▶ WHAT TO WORK ON
Only some lines are wanted. Transcribe, exactly, the lines below from the line with "9. K8L replaces" up to and including the line with "Co-folded model of".

"""

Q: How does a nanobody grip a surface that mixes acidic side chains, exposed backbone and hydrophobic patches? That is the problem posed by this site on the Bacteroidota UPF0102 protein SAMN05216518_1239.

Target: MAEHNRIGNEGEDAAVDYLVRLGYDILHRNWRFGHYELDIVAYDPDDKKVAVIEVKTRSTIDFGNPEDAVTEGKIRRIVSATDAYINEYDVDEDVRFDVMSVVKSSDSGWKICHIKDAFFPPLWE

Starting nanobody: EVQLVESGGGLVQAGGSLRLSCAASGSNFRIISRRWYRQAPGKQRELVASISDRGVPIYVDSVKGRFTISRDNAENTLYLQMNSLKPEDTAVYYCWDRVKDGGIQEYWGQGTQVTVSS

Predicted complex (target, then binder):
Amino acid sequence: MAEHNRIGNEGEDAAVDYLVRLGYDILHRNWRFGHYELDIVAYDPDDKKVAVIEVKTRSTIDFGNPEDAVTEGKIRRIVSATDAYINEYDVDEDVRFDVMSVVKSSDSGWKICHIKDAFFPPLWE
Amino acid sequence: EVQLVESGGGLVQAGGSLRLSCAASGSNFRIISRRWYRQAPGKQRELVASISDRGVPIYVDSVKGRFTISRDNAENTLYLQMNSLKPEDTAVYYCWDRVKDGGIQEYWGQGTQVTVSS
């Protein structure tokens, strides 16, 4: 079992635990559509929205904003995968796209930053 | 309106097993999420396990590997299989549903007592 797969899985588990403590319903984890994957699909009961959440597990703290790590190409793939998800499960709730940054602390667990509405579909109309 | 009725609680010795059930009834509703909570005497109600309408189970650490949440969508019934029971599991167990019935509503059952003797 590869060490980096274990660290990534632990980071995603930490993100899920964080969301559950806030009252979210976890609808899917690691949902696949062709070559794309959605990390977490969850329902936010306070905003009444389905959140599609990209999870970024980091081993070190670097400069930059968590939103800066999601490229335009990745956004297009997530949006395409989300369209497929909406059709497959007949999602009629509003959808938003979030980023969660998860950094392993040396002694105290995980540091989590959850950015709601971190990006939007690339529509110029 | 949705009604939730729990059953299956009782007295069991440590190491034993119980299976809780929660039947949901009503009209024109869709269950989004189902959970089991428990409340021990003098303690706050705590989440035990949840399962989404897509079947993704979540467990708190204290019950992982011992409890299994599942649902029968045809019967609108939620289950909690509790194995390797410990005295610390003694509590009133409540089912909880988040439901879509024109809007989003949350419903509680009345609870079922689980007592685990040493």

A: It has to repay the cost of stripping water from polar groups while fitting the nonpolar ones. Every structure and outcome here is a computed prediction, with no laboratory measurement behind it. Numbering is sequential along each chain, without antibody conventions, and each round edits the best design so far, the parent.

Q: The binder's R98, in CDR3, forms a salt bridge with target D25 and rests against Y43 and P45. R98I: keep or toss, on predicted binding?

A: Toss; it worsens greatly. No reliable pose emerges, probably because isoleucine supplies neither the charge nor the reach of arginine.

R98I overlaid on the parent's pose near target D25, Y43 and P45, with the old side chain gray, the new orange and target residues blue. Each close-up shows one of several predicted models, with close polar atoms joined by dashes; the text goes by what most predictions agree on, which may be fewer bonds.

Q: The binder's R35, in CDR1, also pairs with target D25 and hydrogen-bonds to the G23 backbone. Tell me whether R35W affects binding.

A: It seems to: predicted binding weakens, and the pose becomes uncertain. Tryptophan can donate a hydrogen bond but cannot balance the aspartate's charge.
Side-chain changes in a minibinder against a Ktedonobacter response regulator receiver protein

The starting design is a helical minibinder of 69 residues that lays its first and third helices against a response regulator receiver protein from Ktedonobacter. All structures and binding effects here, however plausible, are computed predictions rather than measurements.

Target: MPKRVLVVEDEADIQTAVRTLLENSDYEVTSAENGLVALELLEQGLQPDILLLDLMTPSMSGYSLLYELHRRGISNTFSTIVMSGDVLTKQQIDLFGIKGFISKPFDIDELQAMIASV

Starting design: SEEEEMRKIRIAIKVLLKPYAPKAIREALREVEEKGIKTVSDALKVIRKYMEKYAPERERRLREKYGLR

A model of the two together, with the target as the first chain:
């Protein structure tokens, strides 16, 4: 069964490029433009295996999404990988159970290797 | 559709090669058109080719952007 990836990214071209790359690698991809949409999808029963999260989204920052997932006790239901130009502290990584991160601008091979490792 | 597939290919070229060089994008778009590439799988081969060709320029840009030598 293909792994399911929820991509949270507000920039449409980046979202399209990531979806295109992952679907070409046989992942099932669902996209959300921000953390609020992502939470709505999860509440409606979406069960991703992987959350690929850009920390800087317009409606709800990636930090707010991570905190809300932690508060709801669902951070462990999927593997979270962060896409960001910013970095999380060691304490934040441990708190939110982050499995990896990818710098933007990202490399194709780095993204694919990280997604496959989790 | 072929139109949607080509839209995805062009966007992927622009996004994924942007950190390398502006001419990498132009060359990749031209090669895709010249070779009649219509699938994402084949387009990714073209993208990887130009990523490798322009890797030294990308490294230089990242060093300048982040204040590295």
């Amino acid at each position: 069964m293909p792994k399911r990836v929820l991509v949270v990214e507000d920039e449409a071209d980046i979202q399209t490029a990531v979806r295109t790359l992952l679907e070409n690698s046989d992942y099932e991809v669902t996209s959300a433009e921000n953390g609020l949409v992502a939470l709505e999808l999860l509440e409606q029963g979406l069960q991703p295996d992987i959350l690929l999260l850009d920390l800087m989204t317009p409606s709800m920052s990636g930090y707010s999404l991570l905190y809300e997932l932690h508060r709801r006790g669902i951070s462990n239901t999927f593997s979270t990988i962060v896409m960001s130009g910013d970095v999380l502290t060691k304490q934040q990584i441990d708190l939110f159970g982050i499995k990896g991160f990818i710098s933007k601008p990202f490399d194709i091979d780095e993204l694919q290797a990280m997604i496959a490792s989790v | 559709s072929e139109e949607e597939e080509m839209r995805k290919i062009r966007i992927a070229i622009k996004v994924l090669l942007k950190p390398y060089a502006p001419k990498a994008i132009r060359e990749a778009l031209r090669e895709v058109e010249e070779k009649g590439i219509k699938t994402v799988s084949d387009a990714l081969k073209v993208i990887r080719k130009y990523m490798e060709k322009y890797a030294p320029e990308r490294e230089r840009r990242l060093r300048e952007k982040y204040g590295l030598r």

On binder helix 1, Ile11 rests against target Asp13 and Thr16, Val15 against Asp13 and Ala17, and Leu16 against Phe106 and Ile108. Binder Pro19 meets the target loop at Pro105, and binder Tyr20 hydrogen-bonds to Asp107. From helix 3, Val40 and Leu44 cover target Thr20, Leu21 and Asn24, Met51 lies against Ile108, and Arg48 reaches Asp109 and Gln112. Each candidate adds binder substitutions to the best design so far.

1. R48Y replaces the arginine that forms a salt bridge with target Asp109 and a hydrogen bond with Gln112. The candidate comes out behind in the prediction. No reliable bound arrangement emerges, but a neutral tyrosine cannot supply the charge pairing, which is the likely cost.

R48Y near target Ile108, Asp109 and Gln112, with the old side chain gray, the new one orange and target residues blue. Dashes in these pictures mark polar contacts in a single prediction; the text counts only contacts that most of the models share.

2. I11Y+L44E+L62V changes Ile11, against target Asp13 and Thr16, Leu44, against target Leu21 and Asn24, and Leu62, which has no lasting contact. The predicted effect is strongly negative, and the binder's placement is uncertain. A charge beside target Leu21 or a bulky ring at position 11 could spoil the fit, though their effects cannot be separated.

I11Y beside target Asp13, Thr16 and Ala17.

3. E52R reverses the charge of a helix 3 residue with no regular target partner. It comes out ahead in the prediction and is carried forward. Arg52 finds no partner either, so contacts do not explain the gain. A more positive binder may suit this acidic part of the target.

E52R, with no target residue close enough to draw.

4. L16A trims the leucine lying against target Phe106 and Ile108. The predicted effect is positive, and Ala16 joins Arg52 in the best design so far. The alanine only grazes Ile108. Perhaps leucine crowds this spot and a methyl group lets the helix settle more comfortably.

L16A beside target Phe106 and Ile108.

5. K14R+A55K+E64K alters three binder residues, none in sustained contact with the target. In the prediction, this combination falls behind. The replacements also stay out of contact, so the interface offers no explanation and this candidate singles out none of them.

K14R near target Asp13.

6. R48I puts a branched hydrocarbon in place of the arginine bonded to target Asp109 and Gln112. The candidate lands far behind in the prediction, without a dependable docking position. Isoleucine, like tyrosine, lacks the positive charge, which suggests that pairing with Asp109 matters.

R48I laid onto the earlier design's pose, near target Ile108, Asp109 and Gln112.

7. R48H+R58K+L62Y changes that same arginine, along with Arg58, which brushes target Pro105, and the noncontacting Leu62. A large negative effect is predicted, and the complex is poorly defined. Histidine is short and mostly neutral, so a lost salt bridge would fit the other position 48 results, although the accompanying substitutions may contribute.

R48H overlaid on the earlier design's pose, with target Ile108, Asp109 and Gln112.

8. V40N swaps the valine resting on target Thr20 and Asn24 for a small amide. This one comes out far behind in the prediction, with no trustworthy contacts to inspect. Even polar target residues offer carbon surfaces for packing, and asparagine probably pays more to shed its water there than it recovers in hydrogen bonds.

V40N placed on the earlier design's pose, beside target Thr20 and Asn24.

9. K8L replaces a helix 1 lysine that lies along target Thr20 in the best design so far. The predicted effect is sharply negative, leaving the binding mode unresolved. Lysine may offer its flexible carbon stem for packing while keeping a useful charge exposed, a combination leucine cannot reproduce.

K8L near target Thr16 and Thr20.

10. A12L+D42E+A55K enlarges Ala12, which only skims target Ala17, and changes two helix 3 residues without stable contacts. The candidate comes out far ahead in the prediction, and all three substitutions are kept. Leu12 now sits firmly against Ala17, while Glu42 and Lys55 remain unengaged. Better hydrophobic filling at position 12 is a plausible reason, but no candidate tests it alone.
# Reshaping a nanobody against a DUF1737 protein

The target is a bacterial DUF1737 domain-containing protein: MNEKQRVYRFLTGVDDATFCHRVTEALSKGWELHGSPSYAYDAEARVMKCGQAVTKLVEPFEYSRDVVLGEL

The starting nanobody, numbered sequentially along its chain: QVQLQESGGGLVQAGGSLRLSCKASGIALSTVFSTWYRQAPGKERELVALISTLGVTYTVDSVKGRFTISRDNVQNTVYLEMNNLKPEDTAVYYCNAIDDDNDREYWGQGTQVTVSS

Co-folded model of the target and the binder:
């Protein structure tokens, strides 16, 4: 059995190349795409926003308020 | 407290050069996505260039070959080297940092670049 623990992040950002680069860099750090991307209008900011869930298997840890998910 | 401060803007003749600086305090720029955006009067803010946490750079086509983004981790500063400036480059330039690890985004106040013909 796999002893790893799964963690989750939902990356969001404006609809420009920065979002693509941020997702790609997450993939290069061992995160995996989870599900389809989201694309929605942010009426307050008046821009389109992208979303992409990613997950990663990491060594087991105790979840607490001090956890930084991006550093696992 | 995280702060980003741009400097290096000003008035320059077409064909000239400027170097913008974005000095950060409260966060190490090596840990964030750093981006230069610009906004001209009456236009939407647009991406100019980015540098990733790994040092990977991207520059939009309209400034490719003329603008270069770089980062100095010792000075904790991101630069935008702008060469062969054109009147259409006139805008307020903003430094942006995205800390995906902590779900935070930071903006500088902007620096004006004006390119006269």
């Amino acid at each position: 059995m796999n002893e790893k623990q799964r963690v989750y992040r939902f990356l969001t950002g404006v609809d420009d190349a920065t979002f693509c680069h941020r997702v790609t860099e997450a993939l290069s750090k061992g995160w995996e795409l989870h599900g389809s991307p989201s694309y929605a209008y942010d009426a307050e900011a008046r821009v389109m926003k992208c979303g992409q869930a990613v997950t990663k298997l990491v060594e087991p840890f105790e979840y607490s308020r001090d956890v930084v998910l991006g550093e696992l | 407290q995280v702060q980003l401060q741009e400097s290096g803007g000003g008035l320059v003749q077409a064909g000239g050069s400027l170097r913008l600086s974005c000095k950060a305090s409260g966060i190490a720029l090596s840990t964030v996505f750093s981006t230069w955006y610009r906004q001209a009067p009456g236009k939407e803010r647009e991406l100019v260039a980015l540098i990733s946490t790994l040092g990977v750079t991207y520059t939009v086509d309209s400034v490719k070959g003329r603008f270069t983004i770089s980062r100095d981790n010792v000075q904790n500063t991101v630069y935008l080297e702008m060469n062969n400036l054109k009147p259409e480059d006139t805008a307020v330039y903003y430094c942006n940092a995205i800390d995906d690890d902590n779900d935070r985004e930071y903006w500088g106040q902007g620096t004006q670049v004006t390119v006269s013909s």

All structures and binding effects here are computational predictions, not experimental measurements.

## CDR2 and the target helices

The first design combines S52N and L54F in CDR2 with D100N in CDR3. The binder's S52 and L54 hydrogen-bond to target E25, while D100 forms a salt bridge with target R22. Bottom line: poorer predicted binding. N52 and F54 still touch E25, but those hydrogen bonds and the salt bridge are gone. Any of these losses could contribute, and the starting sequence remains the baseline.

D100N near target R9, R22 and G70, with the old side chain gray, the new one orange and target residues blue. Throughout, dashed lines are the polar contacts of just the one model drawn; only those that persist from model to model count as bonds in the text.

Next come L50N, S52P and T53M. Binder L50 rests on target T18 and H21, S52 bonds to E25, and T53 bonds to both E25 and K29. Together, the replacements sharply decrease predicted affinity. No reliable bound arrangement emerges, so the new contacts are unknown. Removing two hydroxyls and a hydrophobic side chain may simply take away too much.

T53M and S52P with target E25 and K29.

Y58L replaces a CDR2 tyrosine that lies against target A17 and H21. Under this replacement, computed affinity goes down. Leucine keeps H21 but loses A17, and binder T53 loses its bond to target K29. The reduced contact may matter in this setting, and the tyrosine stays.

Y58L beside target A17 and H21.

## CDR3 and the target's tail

"""

▶ WRITTEN SOLUTION
9. K8L replaces a helix 1 lysine that lies along target Thr20 in the best design so far. The predicted effect is sharply negative, leaving the binding mode unresolved. Lysine may offer its flexible carbon stem for packing while keeping a useful charge exposed, a combination leucine cannot reproduce.

K8L near target Thr16 and Thr20.

10. A12L+D42E+A55K enlarges Ala12, which only skims target Ala17, and changes two helix 3 residues without stable contacts. The candidate comes out far ahead in the prediction, and all three substitutions are kept. Leu12 now sits firmly against Ala17, while Glu42 and Lys55 remain unengaged. Better hydrophobic filling at position 12 is a plausible reason, but no candidate tests it alone.
# Reshaping a nanobody against a DUF1737 protein

The target is a bacterial DUF1737 domain-containing protein: MNEKQRVYRFLTGVDDATFCHRVTEALSKGWELHGSPSYAYDAEARVMKCGQAVTKLVEPFEYSRDVVLGEL

The starting nanobody, numbered sequentially along its chain: QVQLQESGGGLVQAGGSLRLSCKASGIALSTVFSTWYRQAPGKERELVALISTLGVTYTVDSVKGRFTISRDNVQNTVYLEMNNLKPEDTAVYYCNAIDDDNDREYWGQGTQVTVSS

Co-folded model of the target and the binder:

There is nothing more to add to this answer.